Context: I saw the following problem on a discord server I'm in
Now, this is an obvious meme, but it's a really interesting question so I started working on it with some other people in a math discord. A fairly elementary simplification of the problem is to define the family of polynomials $p_1(c) = c$, $p_2(c) = c^2 + c$, $p_3(c) = \left(c^2 + c\right)^2 + c$, where, in general $p_n = p_{n - 1}^2 + c$.

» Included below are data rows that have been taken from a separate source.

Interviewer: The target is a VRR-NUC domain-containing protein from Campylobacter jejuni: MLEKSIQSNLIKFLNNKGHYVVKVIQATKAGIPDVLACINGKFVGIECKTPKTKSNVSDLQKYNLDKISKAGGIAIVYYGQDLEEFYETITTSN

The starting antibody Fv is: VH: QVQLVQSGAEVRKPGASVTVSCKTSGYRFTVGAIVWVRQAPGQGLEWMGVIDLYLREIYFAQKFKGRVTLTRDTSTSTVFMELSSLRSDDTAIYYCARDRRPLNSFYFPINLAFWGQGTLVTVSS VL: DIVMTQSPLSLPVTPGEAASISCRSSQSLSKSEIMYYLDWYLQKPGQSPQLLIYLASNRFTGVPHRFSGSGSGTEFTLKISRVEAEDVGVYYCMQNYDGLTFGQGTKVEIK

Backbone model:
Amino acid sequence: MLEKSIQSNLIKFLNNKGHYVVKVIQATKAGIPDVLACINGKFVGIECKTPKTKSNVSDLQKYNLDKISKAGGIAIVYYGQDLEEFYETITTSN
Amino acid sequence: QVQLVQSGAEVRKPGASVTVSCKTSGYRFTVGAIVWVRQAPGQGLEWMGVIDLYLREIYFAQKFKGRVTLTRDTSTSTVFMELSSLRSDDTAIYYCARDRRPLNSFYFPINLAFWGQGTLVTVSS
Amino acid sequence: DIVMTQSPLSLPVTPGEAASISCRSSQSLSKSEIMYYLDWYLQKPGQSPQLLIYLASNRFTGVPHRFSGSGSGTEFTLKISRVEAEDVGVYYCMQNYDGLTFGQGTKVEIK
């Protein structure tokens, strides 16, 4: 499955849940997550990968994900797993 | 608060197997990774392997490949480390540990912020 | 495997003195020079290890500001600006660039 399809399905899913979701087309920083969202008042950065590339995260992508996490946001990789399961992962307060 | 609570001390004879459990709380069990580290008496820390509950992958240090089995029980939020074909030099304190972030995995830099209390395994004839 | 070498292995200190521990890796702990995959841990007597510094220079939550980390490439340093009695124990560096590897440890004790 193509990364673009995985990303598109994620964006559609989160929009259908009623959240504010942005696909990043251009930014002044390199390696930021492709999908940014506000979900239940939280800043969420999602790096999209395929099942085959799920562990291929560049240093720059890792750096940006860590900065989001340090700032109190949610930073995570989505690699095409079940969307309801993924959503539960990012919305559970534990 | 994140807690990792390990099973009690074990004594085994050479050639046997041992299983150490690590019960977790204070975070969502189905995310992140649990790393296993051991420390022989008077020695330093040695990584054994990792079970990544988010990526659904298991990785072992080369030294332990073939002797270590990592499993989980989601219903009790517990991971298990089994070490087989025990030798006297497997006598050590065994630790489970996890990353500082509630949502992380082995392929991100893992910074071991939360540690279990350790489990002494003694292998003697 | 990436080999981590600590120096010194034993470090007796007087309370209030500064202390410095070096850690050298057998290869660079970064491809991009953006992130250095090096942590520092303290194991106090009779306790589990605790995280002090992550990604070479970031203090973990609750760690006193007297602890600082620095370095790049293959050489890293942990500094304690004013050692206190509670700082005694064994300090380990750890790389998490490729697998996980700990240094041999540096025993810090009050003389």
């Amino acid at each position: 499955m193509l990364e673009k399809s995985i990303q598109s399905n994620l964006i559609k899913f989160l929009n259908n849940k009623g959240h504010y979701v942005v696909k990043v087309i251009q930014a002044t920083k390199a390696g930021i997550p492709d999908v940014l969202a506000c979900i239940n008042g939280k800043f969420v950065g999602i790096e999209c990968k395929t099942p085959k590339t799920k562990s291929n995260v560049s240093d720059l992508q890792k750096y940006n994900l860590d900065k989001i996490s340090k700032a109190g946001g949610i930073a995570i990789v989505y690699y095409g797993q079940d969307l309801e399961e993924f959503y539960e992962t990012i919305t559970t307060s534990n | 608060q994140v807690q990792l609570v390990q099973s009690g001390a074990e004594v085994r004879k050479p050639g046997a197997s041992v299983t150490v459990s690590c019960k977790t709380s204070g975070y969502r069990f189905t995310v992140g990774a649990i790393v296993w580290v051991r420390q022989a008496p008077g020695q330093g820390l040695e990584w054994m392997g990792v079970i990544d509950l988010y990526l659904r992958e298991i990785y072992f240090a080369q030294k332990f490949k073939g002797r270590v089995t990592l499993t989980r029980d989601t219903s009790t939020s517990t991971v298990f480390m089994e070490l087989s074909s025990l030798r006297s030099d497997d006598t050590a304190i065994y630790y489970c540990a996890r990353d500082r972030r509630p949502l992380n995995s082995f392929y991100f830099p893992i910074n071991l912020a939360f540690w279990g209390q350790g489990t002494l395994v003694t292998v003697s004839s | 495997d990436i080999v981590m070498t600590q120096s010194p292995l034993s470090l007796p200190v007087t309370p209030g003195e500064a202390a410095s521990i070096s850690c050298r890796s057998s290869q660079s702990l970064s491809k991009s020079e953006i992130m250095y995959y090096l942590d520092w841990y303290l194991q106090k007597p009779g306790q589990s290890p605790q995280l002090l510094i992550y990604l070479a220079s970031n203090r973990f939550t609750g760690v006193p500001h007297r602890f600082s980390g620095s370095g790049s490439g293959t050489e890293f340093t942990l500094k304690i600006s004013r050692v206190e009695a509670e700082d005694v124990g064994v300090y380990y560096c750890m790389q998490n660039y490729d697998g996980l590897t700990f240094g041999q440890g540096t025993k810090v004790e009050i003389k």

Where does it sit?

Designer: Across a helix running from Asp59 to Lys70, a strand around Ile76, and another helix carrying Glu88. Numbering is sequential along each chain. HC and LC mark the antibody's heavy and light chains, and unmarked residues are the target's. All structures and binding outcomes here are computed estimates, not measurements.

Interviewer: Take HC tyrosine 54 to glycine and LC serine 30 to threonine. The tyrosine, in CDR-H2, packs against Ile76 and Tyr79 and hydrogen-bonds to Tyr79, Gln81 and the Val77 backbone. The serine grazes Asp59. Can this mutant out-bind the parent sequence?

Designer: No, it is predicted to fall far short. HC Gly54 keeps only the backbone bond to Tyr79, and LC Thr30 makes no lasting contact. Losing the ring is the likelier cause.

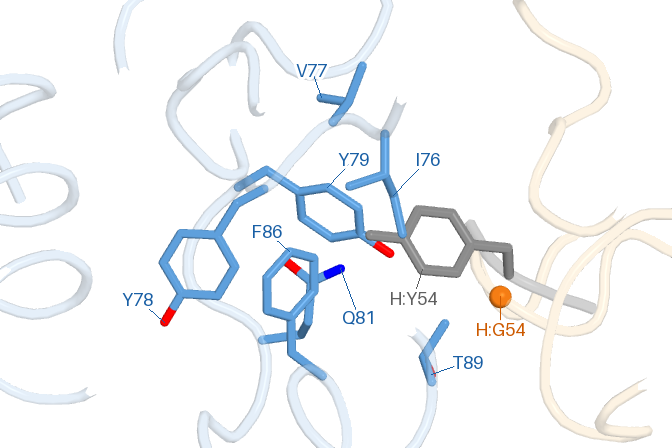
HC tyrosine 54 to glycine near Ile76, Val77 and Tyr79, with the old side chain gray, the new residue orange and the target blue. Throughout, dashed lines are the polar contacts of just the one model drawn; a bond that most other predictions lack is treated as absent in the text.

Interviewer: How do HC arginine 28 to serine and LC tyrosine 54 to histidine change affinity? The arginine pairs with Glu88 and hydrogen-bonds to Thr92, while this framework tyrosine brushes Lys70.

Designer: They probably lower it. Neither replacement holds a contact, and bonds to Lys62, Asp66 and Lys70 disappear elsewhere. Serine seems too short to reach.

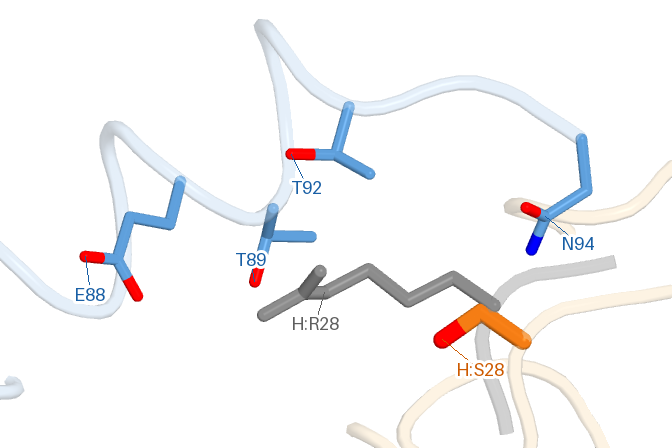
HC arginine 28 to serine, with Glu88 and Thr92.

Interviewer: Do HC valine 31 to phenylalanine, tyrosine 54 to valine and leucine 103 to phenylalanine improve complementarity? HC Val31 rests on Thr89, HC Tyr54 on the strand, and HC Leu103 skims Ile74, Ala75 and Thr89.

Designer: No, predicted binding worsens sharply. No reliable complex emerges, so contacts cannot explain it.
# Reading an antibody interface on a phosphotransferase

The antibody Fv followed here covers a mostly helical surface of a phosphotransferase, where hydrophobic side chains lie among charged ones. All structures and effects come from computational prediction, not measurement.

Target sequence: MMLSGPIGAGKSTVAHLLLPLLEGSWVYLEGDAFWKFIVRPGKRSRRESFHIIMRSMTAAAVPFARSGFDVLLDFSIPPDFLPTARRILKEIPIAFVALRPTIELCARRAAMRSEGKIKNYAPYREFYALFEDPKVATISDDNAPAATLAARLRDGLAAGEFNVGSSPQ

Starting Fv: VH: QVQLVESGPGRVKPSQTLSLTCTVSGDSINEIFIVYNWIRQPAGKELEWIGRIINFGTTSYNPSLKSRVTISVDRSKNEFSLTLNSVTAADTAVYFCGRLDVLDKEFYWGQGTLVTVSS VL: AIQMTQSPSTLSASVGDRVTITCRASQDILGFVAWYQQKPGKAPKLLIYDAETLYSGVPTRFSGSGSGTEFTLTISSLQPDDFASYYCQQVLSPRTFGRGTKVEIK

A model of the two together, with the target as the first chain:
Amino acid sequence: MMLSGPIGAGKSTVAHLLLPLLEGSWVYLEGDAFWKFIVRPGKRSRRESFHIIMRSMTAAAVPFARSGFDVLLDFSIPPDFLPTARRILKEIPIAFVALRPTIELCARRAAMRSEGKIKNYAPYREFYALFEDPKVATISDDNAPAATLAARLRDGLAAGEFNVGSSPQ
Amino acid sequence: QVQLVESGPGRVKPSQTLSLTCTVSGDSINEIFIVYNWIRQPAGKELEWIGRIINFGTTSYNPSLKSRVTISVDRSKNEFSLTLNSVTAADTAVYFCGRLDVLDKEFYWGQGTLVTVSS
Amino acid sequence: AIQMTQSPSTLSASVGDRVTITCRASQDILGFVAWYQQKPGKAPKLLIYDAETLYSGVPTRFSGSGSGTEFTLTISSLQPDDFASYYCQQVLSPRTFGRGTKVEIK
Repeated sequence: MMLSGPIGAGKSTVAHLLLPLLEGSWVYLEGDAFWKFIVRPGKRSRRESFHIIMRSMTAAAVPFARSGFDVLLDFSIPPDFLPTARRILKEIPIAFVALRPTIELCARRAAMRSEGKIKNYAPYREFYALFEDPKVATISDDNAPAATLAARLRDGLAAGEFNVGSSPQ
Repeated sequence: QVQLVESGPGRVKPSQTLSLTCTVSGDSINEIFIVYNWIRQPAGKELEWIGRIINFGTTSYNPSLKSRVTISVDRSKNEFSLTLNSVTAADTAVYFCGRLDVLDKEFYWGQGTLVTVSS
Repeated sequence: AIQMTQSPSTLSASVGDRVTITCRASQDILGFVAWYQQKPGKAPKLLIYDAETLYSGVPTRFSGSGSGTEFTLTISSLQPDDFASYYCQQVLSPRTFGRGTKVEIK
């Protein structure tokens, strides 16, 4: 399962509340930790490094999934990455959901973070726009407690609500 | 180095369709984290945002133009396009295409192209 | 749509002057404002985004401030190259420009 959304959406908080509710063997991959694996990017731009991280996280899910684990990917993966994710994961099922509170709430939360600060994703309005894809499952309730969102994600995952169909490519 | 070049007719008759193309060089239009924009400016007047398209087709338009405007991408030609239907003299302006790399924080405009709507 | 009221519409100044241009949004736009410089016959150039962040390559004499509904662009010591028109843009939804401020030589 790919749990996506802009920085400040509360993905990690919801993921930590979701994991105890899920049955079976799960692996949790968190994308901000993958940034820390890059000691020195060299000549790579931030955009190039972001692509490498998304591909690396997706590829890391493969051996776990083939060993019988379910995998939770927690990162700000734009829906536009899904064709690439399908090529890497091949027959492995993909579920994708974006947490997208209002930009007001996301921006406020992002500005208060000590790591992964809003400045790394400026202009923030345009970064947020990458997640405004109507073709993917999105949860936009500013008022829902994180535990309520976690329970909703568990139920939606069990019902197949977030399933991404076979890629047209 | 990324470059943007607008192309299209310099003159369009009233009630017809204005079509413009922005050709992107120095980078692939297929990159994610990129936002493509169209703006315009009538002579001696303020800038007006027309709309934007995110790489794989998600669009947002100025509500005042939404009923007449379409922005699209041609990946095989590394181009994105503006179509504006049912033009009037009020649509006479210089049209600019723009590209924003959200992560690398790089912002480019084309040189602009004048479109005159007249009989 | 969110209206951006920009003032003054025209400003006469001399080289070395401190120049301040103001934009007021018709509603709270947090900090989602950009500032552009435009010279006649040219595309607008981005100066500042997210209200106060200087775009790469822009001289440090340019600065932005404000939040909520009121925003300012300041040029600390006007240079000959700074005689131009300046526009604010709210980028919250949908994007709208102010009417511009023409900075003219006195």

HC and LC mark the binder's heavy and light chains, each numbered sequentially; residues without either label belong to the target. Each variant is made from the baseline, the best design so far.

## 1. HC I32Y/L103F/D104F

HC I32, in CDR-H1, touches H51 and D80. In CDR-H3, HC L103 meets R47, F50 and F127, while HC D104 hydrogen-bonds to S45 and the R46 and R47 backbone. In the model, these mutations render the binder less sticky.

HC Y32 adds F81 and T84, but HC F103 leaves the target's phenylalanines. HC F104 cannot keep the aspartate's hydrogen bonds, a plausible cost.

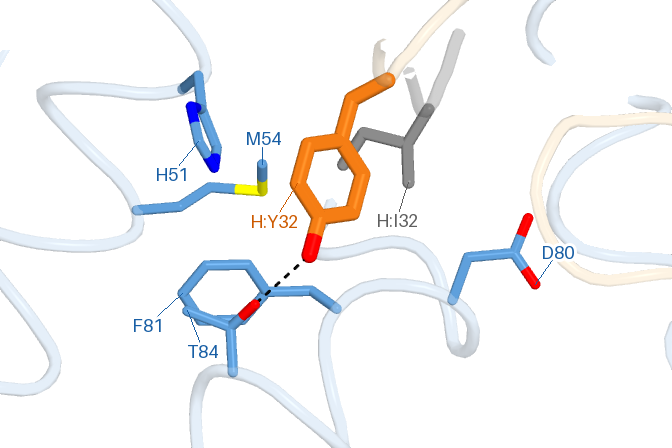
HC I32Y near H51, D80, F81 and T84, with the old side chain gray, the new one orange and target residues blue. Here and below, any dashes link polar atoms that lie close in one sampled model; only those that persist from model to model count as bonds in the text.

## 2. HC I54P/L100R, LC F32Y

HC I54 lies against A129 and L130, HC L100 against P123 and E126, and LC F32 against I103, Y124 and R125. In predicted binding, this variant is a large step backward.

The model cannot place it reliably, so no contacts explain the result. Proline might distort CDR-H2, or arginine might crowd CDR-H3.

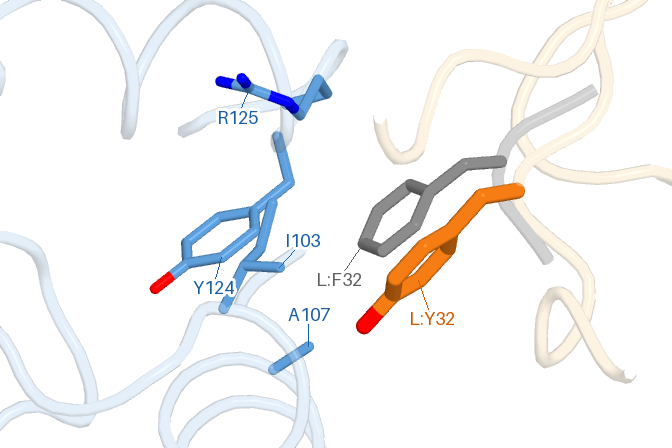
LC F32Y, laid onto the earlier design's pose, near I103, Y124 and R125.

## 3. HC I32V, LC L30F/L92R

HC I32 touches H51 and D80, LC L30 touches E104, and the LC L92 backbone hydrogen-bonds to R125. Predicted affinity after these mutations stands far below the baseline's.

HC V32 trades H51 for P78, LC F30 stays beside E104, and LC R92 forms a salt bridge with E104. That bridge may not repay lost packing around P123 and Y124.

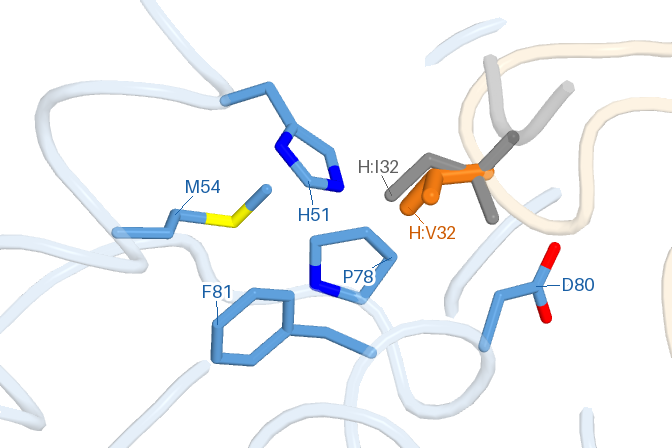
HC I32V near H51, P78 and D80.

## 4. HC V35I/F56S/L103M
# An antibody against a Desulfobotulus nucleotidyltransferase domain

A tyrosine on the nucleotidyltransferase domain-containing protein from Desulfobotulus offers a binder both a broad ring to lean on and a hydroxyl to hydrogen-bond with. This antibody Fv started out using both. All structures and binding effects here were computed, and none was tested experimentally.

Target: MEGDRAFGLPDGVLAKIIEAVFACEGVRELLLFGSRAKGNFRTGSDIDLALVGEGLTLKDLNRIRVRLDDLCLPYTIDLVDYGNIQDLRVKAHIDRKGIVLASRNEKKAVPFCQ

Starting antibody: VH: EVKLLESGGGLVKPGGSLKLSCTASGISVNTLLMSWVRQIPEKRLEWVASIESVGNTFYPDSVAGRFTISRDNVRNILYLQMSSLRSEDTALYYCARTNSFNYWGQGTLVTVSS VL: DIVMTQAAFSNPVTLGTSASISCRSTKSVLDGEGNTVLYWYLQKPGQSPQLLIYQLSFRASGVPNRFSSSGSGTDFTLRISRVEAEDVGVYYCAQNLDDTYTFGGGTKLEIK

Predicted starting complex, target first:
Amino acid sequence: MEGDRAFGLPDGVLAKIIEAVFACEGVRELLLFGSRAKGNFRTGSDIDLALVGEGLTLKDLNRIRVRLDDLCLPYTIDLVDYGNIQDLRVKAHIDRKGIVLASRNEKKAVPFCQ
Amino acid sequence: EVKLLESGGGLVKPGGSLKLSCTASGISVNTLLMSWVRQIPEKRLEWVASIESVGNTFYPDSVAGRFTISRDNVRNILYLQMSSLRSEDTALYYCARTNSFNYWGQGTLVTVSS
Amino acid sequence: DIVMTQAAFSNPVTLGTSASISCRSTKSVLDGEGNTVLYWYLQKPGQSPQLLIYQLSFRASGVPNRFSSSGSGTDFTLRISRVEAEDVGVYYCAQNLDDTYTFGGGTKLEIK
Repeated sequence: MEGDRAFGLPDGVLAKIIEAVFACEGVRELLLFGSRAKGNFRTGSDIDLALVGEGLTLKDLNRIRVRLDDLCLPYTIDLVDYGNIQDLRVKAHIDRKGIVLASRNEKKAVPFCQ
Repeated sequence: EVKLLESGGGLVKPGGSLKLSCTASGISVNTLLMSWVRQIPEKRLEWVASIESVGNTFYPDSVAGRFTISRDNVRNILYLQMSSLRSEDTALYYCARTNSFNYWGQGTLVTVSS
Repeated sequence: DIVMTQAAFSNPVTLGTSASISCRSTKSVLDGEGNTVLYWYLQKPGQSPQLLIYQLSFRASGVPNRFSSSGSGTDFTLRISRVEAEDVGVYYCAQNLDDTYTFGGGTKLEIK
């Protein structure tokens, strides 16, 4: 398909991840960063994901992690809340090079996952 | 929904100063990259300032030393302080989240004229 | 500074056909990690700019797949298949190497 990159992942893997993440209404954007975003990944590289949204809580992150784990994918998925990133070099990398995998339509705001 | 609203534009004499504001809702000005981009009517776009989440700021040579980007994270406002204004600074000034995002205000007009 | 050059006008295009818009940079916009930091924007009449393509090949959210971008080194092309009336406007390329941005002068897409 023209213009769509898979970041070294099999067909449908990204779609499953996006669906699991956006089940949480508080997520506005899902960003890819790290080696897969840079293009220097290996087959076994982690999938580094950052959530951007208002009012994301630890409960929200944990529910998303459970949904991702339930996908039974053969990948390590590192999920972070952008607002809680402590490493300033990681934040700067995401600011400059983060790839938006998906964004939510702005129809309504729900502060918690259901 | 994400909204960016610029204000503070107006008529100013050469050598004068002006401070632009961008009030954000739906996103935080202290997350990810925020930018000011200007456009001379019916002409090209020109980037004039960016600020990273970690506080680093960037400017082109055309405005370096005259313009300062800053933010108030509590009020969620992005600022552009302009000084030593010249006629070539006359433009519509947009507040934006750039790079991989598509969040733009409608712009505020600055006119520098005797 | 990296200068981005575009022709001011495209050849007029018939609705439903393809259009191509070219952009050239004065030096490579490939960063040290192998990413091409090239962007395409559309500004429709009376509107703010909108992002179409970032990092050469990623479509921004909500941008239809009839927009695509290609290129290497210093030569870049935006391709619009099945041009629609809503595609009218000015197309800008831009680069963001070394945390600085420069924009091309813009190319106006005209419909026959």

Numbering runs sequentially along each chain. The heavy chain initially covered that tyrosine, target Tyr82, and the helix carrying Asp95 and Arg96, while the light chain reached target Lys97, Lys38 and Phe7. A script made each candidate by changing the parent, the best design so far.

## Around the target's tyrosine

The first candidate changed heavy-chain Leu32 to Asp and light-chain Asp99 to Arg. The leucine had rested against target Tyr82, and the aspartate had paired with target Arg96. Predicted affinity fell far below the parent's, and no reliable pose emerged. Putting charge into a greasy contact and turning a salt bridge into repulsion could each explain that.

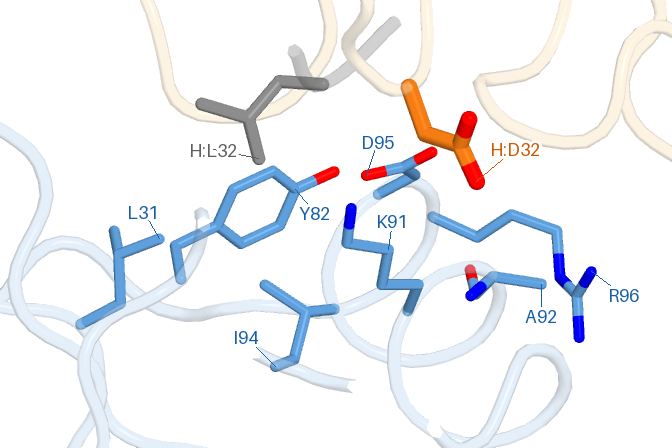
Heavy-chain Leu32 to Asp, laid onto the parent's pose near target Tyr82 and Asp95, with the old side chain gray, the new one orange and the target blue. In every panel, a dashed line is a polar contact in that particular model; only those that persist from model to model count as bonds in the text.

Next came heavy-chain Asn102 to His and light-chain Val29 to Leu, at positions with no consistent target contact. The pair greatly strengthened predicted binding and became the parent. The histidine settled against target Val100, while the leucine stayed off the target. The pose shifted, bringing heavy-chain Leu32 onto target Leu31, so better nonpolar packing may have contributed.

If $c_0 \in \mathbb{C}$ is a root of any $p_n$, then $c_0$ only kills finitely many people, because iteratively applying $f$ with that choice of $c$ eventually returns you to $0$. However, this only gets you a subset of all the values of $c$ that work; in particular, this only gives you the values of $c$ which result in a loop that passes through $0$, which not all loops will. For example, choosing $c = -2$ gives the loop $0, -2, 2, 2, 2, 2, ...$, so $-2$ solves the original problem but won't be the root of any $p_i$. We can make sure we have all the solutions by considering the roots to a difference of two of the $p_i$, since if $c$ is a root to $p_n(x) - p_m(x)$ where $n \neq m$, then clearly there is a cycle because two distinct numbers of iterations of $f$ return the same output.
At this point, we got stuck, and there are two natural questions
(1) What can we say about the roots of these polynomials? Are there infinitely many distinct roots? Are these uniformly bounded, and if not, are they nicely bounded by some function of $n$? Are the roots all isolated, or are there accumulation points?
And of course, the original problem:
(2) Is there a nice way to describe the set of all $c$ which are a root of some $p_i$ or which are the root of some $p_i - p_j$ for $i \neq j$?
I've tagged the question abstract-algebra and dynamical-systems because the questions about the roots seems algebraic, and the original problem seems like a dynamical systems problem. Please let me know if there are other tags which fit better.